Iceberg
- Species: Orcinus orca
- Sex: Male
- Years active: 2010 - present
- Known for: All-white adult male orca
- Residence: North Pacific

= Iceberg (orca) =

Orca, one of the first all-white male orca discovered in the wild

Iceberg (designated CO539) is the name of an all-white, mature male orca (killer whale) that was filmed and photographed in 2010 off the north-east coast of Russia. He is one of the first adult all-white orca bulls discovered in the wild.

Researchers attached to the Far East Russia Orca Project (FEROP), co-founded and co-directed by Alexander M. Burdin and Erich Hoyt, first spotted the orca when his six-foot (two-metre) dorsal fin broke the surface near the Commander Islands in the Bering Sea in August 2010. He was living in a pod with 12 other orcas, and given the size of his dorsal fin was thought to be at least 16 years old.

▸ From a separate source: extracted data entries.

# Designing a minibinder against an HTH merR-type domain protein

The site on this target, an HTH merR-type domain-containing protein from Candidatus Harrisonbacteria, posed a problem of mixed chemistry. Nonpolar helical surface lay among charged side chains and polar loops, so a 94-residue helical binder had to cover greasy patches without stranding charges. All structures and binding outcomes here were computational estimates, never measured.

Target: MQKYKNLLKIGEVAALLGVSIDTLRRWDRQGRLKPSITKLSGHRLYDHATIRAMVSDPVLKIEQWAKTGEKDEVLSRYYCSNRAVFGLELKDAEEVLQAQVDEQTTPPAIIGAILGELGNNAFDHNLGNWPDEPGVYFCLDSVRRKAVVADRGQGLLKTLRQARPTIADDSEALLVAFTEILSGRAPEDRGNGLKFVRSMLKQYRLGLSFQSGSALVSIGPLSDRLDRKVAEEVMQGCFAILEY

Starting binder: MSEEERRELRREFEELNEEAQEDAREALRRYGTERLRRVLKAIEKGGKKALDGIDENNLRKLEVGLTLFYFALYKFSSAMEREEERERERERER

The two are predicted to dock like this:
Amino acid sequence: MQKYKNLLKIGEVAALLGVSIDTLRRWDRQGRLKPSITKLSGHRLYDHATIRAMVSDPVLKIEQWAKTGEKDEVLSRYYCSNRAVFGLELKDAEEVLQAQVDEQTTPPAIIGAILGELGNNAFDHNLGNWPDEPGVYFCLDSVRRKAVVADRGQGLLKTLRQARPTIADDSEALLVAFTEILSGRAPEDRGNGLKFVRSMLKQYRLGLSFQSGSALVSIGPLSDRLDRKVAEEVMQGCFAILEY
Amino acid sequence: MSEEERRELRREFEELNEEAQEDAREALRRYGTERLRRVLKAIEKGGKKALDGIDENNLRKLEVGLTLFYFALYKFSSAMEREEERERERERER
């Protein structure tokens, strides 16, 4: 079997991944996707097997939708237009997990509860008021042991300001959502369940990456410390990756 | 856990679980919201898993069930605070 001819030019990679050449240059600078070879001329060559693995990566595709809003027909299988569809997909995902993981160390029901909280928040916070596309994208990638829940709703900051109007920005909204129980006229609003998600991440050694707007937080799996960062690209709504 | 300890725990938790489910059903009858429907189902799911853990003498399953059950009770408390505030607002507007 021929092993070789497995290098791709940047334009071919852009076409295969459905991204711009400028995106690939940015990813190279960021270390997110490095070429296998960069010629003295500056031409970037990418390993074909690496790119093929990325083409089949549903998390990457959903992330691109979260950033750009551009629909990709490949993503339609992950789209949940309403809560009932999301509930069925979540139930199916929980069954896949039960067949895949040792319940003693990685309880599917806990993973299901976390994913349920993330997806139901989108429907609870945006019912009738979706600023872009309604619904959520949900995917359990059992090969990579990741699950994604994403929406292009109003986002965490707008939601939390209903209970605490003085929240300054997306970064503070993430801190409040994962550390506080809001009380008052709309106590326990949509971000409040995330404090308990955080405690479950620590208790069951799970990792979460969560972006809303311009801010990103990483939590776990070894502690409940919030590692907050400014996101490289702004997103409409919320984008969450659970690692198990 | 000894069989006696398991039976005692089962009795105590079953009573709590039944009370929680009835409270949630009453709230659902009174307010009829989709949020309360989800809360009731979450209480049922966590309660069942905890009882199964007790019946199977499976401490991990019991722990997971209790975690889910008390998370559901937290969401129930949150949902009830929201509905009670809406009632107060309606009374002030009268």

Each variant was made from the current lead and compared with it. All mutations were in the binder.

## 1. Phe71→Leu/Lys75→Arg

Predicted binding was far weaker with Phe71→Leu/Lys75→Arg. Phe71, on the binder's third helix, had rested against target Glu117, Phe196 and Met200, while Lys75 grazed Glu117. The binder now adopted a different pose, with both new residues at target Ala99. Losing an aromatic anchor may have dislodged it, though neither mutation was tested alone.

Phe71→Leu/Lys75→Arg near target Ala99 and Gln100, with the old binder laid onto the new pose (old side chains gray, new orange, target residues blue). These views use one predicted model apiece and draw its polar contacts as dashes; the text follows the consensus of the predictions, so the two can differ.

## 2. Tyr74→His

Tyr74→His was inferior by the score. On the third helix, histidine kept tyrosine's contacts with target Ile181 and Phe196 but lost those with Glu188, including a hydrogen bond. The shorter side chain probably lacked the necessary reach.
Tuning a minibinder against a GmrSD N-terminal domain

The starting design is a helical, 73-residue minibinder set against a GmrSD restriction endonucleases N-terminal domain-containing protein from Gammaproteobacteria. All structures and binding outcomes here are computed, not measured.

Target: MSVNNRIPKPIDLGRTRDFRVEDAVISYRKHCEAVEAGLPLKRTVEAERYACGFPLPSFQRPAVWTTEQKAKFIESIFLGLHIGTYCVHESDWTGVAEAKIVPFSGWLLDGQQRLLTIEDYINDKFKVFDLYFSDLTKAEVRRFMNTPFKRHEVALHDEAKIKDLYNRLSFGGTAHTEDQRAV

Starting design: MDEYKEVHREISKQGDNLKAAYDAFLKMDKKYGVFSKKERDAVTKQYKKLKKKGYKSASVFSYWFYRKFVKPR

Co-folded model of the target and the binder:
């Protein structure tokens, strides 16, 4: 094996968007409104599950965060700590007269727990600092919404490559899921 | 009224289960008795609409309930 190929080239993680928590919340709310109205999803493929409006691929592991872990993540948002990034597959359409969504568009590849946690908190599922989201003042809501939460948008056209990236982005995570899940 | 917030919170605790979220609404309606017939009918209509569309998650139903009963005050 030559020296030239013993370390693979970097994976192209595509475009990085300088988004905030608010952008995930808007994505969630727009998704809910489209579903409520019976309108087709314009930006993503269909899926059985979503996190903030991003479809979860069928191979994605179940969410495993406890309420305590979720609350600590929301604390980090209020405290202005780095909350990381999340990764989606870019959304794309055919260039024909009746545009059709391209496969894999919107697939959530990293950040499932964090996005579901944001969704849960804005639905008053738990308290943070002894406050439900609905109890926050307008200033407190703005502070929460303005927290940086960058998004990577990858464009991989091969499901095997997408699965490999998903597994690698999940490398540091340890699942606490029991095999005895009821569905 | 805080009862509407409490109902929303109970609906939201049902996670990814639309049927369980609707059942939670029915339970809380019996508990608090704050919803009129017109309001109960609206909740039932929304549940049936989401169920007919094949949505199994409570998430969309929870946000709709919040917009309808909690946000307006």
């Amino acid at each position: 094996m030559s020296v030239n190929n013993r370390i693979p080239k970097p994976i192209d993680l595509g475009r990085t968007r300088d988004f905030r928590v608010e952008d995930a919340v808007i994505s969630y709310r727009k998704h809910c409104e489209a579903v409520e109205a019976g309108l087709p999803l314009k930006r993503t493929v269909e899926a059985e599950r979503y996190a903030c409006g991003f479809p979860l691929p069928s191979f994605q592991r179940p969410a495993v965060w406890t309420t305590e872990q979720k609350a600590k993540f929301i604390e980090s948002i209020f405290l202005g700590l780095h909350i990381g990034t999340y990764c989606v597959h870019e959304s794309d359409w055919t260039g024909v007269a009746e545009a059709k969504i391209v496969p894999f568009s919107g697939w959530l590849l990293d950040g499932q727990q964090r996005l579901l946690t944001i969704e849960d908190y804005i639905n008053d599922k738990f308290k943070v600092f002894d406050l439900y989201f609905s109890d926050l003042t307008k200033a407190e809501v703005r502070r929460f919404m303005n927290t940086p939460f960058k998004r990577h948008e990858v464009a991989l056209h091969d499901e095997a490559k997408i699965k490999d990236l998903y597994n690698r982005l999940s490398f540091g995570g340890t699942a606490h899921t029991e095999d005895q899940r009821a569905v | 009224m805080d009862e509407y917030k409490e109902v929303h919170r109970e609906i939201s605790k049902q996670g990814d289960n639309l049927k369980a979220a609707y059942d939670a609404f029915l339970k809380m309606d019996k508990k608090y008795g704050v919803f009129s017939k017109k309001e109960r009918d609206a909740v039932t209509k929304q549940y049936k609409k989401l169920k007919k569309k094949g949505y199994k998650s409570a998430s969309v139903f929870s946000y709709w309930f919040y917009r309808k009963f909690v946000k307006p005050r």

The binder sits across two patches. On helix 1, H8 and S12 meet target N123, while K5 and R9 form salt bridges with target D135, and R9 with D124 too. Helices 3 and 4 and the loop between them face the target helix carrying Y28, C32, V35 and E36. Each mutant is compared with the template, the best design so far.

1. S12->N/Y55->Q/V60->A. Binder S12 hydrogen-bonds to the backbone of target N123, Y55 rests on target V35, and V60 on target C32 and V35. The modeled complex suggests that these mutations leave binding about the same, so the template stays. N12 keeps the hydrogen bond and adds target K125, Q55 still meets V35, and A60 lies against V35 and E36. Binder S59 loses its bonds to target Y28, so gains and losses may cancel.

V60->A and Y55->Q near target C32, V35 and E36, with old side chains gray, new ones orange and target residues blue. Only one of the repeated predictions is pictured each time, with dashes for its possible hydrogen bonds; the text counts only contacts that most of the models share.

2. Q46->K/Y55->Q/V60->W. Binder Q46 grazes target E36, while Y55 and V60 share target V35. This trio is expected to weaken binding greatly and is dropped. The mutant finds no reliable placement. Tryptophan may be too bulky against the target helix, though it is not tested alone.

Scientists from FEROP speculated that he may have been the albino whale spotted off the coast of Alaska in 2000 and 2008. He was still alive as of 2016, when he was again spotted by FEROP with his pod.

It is unconfirmed whether Iceberg's pigmentation is albinism or leucism. FEROP is hoping in future expeditions to find out. The white coloration, more common in the Russian north Pacific than among Antarctic whales, may be a sign of dangerous inbreeding.